再大一些,父亲会和我一起摆好院子里的爆竹,然后拿出他新制作的炮架,把一颗颗竹棍粗的炮仗塞进去,在父亲“严厉地”监督下,我郑重又谨慎地点燃引线,然后听见身后“轰”的一声,随着我和父亲的欢笑,十几枚炮仗就这么放完了。
今年春节,父亲依旧想拉着我去放爆竹,可是我由于慵懒,随口拒绝了他。我看见父亲愣了一下,然后悻悻地离开了。父亲眼中的是失落吗?我只是觉得眼前这个男人已经越来越衰老了。
院子里依旧传来炮竹声,虽然如往年一般的声声震耳,却没有什么热闹的气氛了。人说年味其实一直都在的,只不过快乐的不是你罢了。
太阳就这么沉沉地落下,在这金银光芒交替闪烁的时刻,我竟尴尬地不知所从。我恍然觉得,自己只不过苍茫夜色中踽踽独行着的渺小尘埃,无法抬头仰望那些星空宇宙哪怕一丝一毫。我同样做着满船清梦,却无法让我的船行压在星河之上。而此时北方的寒夜又有多孤独呢?

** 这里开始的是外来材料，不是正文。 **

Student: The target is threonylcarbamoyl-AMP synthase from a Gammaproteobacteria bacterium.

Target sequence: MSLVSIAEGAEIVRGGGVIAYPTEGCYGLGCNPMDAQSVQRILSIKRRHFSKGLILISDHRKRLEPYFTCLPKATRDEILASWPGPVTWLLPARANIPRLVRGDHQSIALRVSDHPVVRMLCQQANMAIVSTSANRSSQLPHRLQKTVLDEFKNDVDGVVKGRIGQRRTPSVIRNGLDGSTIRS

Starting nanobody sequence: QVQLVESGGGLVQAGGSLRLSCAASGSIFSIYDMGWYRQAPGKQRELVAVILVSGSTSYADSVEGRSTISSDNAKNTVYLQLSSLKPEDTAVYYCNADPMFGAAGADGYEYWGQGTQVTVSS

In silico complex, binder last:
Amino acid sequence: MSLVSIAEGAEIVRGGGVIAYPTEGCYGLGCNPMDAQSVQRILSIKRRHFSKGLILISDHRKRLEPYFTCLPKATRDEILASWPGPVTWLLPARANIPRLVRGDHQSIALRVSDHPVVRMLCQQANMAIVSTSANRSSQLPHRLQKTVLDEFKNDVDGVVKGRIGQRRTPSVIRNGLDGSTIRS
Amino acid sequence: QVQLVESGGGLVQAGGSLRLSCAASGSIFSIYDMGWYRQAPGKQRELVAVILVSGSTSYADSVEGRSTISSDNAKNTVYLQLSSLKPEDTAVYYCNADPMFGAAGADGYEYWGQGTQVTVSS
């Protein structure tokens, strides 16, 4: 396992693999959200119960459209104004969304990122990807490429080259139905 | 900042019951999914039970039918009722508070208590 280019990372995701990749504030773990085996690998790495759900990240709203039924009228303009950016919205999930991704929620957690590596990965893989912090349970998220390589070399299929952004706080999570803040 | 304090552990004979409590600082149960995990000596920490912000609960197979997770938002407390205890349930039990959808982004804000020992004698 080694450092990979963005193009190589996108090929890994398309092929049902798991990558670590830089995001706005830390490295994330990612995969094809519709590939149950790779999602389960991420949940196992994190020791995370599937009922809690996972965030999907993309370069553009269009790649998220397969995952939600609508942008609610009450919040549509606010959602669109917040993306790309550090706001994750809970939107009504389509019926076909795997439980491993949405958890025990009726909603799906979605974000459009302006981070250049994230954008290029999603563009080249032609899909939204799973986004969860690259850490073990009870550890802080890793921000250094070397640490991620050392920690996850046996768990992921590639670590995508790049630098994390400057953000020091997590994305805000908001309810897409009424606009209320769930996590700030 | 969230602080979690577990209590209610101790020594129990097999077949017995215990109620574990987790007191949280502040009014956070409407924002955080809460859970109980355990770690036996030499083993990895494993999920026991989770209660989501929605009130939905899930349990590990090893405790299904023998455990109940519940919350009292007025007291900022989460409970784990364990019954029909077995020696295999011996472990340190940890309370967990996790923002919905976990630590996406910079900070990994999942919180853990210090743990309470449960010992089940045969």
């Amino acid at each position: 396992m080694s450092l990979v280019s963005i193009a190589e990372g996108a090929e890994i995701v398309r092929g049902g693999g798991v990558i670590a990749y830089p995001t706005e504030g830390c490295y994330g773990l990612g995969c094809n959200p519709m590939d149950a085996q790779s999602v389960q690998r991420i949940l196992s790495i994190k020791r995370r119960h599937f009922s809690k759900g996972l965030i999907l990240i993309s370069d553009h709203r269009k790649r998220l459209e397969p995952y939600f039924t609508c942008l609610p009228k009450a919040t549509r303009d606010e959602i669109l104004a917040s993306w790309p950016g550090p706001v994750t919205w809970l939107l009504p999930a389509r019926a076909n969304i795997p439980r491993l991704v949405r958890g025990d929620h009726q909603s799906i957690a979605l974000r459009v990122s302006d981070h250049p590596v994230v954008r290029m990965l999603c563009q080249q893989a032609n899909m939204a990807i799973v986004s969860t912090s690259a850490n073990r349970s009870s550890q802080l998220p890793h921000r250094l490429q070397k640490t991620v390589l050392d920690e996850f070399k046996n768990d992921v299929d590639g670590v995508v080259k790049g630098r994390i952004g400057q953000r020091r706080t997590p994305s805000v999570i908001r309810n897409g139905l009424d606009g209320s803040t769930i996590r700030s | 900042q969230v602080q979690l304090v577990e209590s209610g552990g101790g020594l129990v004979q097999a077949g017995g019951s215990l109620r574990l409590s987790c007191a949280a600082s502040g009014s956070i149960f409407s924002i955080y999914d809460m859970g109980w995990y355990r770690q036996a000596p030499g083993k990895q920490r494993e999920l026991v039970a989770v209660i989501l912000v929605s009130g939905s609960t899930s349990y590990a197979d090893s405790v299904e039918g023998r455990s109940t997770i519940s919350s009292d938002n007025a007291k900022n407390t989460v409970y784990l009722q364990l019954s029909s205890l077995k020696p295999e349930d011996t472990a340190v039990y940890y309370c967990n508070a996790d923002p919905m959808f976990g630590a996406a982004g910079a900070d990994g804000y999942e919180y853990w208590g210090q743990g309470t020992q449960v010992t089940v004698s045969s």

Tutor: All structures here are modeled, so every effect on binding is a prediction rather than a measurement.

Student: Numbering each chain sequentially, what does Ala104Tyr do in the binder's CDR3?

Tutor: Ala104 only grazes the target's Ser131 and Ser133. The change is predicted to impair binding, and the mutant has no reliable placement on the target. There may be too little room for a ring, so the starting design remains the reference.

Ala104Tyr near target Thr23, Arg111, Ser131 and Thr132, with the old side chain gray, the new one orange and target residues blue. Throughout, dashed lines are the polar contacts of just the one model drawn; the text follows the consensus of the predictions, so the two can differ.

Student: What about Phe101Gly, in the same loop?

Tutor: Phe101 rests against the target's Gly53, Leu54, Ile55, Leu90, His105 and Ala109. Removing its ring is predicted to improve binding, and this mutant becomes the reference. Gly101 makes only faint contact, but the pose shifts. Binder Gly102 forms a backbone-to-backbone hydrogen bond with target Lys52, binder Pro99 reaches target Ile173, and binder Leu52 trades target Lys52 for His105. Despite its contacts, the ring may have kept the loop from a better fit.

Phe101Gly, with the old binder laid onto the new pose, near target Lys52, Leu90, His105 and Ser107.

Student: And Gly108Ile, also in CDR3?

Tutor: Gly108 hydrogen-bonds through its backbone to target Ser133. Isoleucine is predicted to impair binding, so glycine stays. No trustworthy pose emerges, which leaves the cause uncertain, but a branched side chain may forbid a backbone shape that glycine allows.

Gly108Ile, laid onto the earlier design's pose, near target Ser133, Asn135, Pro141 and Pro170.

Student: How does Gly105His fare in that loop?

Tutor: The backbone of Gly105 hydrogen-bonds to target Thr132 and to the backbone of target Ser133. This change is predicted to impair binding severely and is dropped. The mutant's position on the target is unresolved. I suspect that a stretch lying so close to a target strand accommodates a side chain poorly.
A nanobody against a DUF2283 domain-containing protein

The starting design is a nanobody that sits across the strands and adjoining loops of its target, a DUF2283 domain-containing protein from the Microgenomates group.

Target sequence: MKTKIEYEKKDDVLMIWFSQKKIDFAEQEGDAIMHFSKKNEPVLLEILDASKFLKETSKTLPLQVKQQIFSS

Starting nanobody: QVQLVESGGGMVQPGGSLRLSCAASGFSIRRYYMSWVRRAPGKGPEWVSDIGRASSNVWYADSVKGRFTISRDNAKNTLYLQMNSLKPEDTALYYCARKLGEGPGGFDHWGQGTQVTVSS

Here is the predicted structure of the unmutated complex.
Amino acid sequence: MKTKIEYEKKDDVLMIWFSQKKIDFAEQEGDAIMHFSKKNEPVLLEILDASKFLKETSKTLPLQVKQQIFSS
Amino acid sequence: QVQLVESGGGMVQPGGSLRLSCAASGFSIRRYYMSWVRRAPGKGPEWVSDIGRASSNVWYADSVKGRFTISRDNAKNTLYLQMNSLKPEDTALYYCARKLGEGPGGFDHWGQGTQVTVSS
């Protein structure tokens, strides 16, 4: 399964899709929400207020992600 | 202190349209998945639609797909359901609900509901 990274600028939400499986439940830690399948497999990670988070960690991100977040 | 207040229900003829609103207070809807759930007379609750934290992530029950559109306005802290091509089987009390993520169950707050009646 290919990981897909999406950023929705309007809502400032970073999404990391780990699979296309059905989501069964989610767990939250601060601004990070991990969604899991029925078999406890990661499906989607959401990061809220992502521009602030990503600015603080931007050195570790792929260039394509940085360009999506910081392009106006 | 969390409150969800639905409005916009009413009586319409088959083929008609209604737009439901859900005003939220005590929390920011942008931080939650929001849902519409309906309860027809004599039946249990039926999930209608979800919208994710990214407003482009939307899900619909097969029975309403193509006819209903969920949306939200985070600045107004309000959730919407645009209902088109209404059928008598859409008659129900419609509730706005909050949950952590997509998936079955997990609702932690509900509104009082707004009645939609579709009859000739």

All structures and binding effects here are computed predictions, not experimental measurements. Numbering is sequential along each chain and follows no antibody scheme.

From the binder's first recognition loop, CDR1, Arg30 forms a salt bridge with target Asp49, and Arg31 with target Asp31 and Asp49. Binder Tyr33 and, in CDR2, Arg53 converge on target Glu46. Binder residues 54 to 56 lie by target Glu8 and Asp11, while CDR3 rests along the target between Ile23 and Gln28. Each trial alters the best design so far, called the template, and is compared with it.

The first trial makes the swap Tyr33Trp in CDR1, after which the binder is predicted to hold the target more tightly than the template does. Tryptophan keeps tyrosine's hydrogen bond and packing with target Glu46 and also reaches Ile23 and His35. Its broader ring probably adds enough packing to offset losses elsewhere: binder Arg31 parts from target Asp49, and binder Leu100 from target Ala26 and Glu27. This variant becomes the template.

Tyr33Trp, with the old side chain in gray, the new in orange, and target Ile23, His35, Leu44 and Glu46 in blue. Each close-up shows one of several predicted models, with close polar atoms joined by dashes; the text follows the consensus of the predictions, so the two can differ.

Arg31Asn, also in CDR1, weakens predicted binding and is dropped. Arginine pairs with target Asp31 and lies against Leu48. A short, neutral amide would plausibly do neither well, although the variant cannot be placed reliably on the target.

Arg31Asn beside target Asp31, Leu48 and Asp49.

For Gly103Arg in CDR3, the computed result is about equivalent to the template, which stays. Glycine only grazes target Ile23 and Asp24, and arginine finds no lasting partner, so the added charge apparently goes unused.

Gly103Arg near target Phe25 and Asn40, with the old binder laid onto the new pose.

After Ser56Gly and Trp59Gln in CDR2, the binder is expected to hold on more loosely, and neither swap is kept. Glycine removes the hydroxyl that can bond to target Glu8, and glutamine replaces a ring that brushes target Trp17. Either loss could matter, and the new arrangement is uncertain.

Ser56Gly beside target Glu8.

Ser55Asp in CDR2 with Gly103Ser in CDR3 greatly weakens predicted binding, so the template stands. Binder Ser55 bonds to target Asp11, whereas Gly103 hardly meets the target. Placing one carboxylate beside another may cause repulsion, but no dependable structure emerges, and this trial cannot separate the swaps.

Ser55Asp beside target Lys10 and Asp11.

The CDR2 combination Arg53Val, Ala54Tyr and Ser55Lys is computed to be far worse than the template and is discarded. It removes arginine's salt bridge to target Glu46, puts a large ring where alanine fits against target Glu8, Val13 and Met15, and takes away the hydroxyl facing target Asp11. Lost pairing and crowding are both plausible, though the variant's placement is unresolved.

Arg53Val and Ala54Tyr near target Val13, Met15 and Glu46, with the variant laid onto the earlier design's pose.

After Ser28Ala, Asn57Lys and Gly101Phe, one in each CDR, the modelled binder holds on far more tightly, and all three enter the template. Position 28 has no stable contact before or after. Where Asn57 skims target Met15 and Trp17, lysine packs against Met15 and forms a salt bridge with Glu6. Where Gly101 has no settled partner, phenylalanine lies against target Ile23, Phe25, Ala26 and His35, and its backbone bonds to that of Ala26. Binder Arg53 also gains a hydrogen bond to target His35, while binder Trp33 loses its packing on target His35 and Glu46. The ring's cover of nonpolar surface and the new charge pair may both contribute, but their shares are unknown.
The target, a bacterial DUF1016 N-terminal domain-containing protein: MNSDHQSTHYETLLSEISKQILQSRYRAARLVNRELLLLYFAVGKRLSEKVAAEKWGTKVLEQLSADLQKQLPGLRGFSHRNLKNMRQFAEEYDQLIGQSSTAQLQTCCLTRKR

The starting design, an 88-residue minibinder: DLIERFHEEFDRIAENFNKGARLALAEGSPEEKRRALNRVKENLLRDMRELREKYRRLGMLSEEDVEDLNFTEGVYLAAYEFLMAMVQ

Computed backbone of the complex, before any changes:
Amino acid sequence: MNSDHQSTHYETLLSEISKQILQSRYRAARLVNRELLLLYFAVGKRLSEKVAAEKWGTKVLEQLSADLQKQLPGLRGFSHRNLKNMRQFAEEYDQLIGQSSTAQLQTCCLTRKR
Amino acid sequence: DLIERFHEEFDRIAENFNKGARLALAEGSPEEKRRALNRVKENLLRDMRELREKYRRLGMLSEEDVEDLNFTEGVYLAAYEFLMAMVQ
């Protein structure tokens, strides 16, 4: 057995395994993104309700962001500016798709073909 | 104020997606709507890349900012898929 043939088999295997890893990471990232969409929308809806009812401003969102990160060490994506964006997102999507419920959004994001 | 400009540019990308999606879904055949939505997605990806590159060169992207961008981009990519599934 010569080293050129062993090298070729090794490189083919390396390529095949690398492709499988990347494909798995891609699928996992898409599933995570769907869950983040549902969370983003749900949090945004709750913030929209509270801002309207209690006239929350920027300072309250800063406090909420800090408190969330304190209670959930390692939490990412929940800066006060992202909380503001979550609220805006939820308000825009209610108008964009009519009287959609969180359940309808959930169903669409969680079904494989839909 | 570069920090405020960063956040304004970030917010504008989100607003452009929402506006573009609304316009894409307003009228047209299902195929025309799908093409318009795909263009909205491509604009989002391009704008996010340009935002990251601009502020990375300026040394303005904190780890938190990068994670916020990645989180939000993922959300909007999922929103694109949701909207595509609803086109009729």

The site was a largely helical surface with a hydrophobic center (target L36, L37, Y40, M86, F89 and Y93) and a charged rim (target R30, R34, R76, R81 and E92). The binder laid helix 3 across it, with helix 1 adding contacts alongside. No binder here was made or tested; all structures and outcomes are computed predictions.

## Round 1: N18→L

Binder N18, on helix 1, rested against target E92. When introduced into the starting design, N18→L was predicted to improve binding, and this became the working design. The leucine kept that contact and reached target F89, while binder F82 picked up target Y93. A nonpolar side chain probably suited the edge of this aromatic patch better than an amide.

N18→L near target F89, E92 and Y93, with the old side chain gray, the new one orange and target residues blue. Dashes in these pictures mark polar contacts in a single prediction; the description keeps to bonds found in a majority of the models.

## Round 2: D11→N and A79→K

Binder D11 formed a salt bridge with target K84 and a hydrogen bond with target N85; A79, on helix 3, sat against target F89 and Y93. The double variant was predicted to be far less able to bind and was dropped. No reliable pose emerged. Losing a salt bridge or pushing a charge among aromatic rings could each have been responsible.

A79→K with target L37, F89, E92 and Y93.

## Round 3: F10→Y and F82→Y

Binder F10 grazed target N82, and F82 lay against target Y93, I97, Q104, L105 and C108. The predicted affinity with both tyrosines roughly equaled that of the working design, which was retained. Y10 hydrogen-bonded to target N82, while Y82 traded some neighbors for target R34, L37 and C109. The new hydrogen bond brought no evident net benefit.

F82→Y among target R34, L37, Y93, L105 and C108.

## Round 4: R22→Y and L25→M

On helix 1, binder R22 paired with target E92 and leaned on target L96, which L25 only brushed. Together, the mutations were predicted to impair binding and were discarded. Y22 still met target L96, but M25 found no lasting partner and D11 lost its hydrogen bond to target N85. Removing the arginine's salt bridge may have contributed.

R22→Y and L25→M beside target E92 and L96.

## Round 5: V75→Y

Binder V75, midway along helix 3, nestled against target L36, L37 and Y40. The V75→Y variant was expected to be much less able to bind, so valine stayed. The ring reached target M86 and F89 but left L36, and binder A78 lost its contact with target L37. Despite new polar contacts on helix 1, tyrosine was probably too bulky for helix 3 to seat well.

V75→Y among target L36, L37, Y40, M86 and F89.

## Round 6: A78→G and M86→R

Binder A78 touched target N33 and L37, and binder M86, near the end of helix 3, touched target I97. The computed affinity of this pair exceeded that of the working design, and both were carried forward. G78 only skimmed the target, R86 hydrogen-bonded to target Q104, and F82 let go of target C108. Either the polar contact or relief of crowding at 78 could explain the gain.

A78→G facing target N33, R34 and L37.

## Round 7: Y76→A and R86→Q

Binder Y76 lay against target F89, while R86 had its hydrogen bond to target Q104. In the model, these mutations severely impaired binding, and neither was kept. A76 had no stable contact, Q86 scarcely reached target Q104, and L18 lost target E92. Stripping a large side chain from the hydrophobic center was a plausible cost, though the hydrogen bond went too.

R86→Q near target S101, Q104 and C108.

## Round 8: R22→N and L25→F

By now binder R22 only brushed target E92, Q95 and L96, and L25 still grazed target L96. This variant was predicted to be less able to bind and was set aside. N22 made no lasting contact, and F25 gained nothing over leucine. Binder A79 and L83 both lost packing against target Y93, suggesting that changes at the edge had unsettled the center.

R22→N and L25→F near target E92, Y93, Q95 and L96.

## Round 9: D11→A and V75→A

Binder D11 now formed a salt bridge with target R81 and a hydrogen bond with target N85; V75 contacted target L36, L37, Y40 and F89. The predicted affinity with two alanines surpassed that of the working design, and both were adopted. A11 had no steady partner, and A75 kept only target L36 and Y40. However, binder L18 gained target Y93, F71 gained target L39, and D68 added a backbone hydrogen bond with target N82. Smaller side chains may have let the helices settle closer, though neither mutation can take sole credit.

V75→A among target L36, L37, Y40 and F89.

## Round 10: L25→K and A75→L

我默默地离开那群孩子,远离喧闹,远离快乐,只是在这苍茫夜色中,取出一只烟花,慢慢地点燃,看它静静闪出单调的色彩。片刻间,烟花消散殆尽,所谓烟花易冷,所谓沧海桑田,都在这两尺焰火上。短暂而绚烂的烟花呀,你是大千世界的过眼云烟,也是我仅有的夺目闪电。
在这寒夜里,你是唯一的浪漫。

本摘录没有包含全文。